Could you return, exactly as written, only the lines from the one holding "## Step 11: A52G" through the final line of the records below?

------------

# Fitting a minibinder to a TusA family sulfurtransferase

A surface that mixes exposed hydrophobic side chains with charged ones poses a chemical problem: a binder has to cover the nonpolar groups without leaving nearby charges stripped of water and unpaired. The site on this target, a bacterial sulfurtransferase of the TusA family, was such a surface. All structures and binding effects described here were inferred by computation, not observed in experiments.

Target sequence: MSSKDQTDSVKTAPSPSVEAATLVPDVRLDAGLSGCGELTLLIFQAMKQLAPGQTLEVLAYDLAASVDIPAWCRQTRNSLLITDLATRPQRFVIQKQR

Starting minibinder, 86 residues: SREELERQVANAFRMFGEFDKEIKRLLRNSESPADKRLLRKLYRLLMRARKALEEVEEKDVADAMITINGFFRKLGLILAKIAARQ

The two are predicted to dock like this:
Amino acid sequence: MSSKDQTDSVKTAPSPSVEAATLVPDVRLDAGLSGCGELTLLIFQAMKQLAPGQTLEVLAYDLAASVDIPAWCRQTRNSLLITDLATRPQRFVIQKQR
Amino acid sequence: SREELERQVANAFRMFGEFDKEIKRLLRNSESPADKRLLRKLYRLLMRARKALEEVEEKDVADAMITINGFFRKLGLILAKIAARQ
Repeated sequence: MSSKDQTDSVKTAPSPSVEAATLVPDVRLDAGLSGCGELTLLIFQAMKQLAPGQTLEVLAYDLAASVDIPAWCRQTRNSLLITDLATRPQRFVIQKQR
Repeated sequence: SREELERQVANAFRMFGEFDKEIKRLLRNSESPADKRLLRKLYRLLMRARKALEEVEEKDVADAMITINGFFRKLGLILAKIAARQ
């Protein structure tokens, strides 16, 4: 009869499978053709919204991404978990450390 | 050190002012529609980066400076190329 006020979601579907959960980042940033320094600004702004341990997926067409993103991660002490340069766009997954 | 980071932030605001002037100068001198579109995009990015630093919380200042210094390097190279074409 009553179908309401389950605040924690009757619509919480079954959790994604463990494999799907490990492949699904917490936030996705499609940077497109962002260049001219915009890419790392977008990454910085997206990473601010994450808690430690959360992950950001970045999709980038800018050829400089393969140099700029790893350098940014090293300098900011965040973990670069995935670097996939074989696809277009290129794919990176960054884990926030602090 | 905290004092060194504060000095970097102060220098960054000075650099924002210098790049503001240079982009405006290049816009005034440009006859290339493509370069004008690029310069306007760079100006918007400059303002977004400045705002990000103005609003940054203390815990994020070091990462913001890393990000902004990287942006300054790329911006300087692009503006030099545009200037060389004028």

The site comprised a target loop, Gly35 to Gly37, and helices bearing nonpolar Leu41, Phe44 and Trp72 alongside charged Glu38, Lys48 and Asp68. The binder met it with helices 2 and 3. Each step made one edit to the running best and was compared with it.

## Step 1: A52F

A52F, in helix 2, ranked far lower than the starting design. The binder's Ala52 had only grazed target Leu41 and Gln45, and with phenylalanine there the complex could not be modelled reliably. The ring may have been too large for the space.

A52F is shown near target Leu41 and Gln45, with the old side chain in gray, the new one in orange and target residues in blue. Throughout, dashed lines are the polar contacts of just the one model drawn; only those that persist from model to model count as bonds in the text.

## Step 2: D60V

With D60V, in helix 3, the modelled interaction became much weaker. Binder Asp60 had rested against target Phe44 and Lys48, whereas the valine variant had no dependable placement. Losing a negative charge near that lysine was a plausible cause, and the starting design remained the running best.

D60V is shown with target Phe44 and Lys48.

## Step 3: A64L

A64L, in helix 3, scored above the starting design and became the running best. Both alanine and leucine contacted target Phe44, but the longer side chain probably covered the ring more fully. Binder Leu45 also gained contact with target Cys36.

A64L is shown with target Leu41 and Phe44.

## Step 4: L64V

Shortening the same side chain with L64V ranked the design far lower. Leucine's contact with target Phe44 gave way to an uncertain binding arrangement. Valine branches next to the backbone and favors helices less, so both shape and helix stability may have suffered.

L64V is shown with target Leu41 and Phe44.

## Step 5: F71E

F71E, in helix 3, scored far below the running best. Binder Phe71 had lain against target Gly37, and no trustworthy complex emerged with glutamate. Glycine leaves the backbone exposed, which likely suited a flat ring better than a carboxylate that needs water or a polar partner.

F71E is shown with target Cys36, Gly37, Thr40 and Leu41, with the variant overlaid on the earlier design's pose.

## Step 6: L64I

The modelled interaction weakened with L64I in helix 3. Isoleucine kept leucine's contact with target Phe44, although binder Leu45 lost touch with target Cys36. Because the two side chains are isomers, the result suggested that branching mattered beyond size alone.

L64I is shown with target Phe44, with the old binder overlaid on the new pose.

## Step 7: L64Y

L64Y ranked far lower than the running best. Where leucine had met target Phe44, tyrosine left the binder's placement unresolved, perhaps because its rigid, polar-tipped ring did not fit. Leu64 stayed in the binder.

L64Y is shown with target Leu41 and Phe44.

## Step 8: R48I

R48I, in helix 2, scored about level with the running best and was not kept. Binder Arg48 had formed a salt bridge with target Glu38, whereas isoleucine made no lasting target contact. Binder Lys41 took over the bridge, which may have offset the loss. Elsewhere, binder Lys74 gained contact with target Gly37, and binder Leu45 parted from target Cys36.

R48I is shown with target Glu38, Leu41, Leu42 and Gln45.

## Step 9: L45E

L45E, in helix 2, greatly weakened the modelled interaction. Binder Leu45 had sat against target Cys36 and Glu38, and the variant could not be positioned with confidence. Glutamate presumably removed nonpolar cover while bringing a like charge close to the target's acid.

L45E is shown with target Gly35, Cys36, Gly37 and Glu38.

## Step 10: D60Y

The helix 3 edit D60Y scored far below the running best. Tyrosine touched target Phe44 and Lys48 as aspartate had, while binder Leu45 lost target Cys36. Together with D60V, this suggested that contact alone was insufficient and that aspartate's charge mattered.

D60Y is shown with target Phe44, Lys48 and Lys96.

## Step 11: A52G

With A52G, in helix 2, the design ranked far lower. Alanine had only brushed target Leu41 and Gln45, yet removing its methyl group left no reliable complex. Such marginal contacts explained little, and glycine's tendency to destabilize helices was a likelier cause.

------------

## YOUR RESPONSE
## Step 11: A52G

With A52G, in helix 2, the design ranked far lower. Alanine had only brushed target Leu41 and Gln45, yet removing its methyl group left no reliable complex. Such marginal contacts explained little, and glycine's tendency to destabilize helices was a likelier cause.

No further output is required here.